In this sense, the authorities in Asian nations, including Japan, should cooperate to promote this from a regional perspective. This idea is in line with the vision known as the Asian Bond Markets Initiative, an attempt by Asian financial ministries to promote the accumulation and circulation of funds within the region, and which was established as one of the measures for coping with possible crises. The issuance of Sukuk by the World Bank and International Finance Corporation partly intended this point; JBIC’s plan to issue Sukuk can be interpreted likewise.
Although JBIC has taken the lead in consolidating the environment for Islamic finance in Japan, it is not alone. The Malaysian subsidiary of Bank of Tokyo-Mitsubishi UFJ (BTMU) and Mizuho Corporate Bank both took up observer memberships at IFSB this March. Bank of Japan, the nation’s Central Bank, has also applied for membership.
On the business side, Sumitomo Mitsui Banking Corporation (SMBC) set up a branch in the Dubai International Financial Center in March this year, to encourage regional transactions in the Middle East, including Islamic business. Other banks are reportedly planning to follow SMBC. Also, the Malaysian BTMU made a strategic alliance with CIMB Group last year, aiming at strengthening local business, including Islamic finance. With regard to Islamic investment, some asset management houses in Japan already provide Shariah-compliant investment funds. A Japanese hedge fund based in Singapore has already set up an Islamically structured property fund, with assistance from a Shariah scholar.

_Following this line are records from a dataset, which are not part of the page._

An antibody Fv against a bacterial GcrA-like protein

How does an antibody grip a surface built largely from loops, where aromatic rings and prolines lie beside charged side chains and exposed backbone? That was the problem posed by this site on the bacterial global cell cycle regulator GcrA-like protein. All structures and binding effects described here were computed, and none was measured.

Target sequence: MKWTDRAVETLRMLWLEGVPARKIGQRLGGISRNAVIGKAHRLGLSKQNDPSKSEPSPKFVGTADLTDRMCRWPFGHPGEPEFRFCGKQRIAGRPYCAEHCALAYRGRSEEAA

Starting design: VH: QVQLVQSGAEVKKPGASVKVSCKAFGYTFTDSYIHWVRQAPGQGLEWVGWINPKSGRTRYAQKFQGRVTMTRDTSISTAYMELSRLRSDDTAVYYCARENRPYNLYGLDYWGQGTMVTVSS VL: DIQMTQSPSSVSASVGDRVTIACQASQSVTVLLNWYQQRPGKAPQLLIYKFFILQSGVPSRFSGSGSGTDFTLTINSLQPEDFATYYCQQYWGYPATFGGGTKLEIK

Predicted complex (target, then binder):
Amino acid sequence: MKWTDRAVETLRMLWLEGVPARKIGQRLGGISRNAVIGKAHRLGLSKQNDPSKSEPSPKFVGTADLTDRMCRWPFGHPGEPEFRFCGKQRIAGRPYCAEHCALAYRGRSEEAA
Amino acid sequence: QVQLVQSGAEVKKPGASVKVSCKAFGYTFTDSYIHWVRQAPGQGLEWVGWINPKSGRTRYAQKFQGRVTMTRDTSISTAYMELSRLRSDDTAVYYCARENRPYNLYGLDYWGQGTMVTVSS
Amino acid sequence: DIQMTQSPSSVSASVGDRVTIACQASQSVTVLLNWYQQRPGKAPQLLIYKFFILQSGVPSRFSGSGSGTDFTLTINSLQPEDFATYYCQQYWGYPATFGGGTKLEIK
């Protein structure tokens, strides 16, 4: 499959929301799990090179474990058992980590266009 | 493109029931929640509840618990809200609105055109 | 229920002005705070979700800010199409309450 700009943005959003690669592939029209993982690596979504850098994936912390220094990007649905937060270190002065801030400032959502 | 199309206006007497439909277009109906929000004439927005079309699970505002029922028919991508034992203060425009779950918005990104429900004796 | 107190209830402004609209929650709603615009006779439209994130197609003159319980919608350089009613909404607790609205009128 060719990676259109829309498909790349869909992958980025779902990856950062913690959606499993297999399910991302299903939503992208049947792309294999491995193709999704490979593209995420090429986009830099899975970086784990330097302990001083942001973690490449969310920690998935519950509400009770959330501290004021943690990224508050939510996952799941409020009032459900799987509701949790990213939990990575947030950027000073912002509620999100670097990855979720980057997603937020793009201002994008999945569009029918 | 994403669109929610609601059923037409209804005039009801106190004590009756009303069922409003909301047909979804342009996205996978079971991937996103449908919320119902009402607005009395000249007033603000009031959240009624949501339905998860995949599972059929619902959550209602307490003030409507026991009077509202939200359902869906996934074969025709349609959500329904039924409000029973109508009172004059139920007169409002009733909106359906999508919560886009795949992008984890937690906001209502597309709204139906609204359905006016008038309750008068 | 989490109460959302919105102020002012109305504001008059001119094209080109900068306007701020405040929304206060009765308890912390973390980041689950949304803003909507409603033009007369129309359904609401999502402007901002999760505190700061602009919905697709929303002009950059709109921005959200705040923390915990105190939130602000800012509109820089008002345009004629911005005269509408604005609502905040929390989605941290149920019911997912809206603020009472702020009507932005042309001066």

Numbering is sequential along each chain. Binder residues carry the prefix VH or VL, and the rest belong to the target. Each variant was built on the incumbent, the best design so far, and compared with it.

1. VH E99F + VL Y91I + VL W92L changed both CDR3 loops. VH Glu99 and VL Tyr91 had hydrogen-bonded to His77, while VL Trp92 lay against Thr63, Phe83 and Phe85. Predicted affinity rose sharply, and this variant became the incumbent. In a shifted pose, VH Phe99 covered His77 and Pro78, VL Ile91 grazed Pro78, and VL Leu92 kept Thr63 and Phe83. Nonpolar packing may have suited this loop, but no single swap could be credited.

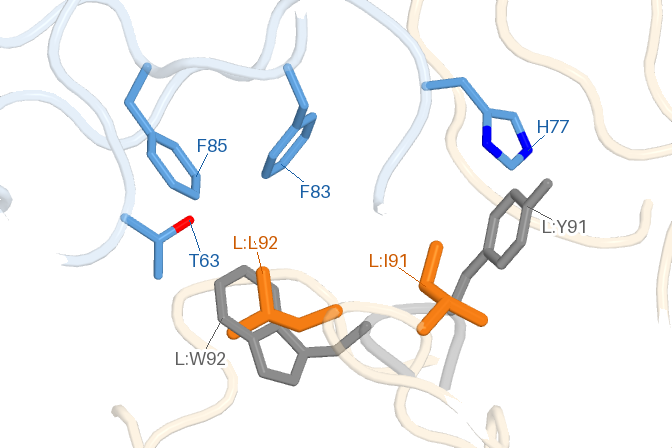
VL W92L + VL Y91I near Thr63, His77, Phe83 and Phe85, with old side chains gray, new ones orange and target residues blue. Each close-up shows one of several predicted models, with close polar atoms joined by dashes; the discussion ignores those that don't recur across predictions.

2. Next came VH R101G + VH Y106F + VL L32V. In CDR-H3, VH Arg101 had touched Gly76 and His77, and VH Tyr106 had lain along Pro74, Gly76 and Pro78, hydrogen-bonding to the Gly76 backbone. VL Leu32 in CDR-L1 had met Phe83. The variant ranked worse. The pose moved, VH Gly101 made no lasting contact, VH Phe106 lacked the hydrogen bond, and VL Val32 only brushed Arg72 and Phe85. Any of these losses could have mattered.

Turning to the area of Takaful, the situation in Japan is more advanced. Tokio Marine and Nichido Fire Insurance Co (Tokio Marine) launched a Takaful business targeting local customers in the Kingdom of Saudi Arabia in 2001. Seeing the tremendous opportunities available in the Takaful business, Tokio Marine then opened a Takaful branch under the existing Tokio Marine Indonesia in 2004. In addition, it created a re-Takaful company in Singapore in the same year. In 2006, Tokio Marine established a joint Takaful operation in Kuala Lumpur in collaboration with Malaysia’s Hong Leong Group. With the exception of the re-Takaful company, those businesses are all targeting local retail markets in the respective countries.
Tokio Marine’s success suggests that a Japanese financial institution managed by non-Muslim Japanese could successfully enter into Islamic finance business. It is highly possible that other financial institutions in Japan, not only insurers, but also banks and securities companies, may be inspired by the success of Tokio Marine.
Japanese financial institutions, including JBIC, are eager to commit themselves further to Islamic finance. When pursuing the initiation and expansion of Shariah-compliant business, however, Japanese banks may face legal difficulties, since the existing Banking Act in Japan restricts the non-financial activities of a bank. In this regard, the Japanese government should refer to the measures taken by the Monetary Authority of Singapore, which explicitly approve a bank to buy goods on behalf of its customers under the Murabahah concept, so that now a bank based in Singapore can legitimately offer Murabahah-based financing services.
In conclusion, the status quo of Islamic finance in Japan is still in the incipient stages in terms of actual development. However, with policy measures as well as the involvement of private institutions, including the commitment from JBIC, Japanese Islamic finance will surely mature and grow from dawn into a bright day.